Stars' tribute to Barker

Friends and colleagues have paid their final tributes to Ronnie Barker at a historic  memorial service in Westminster Abbey.

He is only the third comic to have been honoured there, after Joyce Grenfell in 1980 and Les Dawson in 1994.

Among the 2,000 people who attended were Terry Wogan,  Nicholas Lyndhurst, Michael Palin, Stephen Fry, Lenny Henry, Dawn French, and David Jason.

 Ronnie Corbett  gave a eulogy, saying: 'This is a truly monumental task for me, to encapsulate in a few minutes 40 years of working harmoniously with this dearest of men. Forty years without an argument. Forty years of unmitigated pleasure, thrills and laughs.'

Richard Briers, Peter Kay and BBC chairman Michael Grade also gave readings. Briers from Barker's favourite play, Henry V, and Grade from Barker's autobiography.

Kay revealed he and Barker were penpals, after he wrote  a fan letter to Barker saying he was his comedy hero. Barker wrote back in the guise of Norman Fletcher, his character in Porridge.'

Kay told the congregation:  'I wrote to him about three or four years ago. I had always been a massive fan.

'And then this letter came one day...  I couldn't believe it. I couldn't believe I had a letter from Norman Stanley Fletcher. It meant so much to me and it still does.

'We wrote to each other over a few years and talked about everything. It's not often you get to meet your heroes in life, let alone become penpals with them.'

Kay responded to the first letter by replying as Phoenix Nights club boss Brian Potter and sending him a nail file.

As well as his showbusiness friends, several hundred tickets had gone to fans.

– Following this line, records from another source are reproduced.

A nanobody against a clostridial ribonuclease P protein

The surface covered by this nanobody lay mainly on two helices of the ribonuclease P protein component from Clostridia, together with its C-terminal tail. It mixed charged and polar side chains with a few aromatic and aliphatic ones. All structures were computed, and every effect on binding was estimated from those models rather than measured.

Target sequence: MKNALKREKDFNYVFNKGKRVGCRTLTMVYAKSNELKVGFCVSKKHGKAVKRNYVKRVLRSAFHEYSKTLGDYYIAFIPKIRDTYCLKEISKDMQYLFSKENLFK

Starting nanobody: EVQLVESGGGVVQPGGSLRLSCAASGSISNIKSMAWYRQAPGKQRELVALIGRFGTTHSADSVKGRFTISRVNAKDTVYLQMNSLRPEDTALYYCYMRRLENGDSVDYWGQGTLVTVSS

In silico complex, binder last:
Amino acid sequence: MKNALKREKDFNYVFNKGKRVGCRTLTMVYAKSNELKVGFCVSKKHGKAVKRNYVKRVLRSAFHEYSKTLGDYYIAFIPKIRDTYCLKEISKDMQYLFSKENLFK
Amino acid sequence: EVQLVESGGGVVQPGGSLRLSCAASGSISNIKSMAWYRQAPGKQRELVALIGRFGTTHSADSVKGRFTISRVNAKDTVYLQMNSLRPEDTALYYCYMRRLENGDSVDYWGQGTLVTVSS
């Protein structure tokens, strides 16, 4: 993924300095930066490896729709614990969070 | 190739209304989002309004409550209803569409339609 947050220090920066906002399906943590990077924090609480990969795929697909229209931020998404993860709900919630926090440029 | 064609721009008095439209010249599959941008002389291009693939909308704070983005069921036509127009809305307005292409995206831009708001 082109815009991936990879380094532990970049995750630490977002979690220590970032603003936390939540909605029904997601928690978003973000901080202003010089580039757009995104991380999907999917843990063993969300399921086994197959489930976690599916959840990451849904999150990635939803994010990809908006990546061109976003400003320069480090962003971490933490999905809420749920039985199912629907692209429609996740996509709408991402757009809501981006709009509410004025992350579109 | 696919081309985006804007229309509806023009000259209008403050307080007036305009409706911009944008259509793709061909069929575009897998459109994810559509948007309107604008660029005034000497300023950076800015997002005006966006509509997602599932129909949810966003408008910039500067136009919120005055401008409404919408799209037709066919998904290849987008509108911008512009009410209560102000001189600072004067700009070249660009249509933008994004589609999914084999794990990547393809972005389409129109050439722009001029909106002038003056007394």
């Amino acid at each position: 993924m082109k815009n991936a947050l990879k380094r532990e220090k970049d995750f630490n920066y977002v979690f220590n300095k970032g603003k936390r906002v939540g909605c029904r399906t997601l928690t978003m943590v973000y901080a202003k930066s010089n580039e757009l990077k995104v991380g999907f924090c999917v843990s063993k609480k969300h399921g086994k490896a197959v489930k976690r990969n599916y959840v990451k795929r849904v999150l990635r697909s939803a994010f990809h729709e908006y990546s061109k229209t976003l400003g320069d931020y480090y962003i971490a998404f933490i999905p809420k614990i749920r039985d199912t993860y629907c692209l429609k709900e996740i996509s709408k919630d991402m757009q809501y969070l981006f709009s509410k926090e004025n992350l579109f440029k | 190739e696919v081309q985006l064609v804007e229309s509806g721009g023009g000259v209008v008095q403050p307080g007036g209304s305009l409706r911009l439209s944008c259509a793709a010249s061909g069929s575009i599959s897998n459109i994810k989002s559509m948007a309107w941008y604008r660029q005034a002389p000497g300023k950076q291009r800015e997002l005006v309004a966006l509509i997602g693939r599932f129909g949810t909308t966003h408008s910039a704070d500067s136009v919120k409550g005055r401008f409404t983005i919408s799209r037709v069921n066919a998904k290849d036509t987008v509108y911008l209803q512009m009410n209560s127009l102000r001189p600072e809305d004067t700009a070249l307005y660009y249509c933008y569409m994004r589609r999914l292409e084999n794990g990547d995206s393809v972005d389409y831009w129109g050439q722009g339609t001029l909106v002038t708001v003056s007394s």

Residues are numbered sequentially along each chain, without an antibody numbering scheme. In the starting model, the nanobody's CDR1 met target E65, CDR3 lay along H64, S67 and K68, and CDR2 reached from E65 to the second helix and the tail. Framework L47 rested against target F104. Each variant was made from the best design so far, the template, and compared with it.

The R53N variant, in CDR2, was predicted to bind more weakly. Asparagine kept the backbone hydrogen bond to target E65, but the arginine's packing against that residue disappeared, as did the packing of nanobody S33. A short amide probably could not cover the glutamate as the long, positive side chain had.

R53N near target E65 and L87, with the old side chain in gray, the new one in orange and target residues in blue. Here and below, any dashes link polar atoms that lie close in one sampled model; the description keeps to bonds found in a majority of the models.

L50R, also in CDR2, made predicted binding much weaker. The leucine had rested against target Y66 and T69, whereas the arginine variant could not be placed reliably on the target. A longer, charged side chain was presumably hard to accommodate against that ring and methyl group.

Outside the Abbey, David Jason, who starred with Barker in Open All Hours and Porridge, said: 'I attribute most of what I've done and achieved to Ronnie Barker. I always called him the guv’nor which he was for me.'

And June Whitfield said: 'He had talent by the bundle. I would never call Ronnie a comedian. He was a different kind of actor. He just disappeared into the role he was playing and magnificently.'

The service, which included a broadcast of Barker's comedy sketch A Sermon In Rhyming Slang, ended with words from Barker. A clip from an interview was played to the congregation, in which he said: "I suppose I would like to be remembered as one of the funniest men people have seen on TV. He did make us laugh.'

Barker died in October, aged 76. He left a widow, Joy, two sons Larry and Adam and daughter Charlotte.  Adam, who fled the UK after being arrested on suspicion of downloading children porn from the internet, did not attend the service.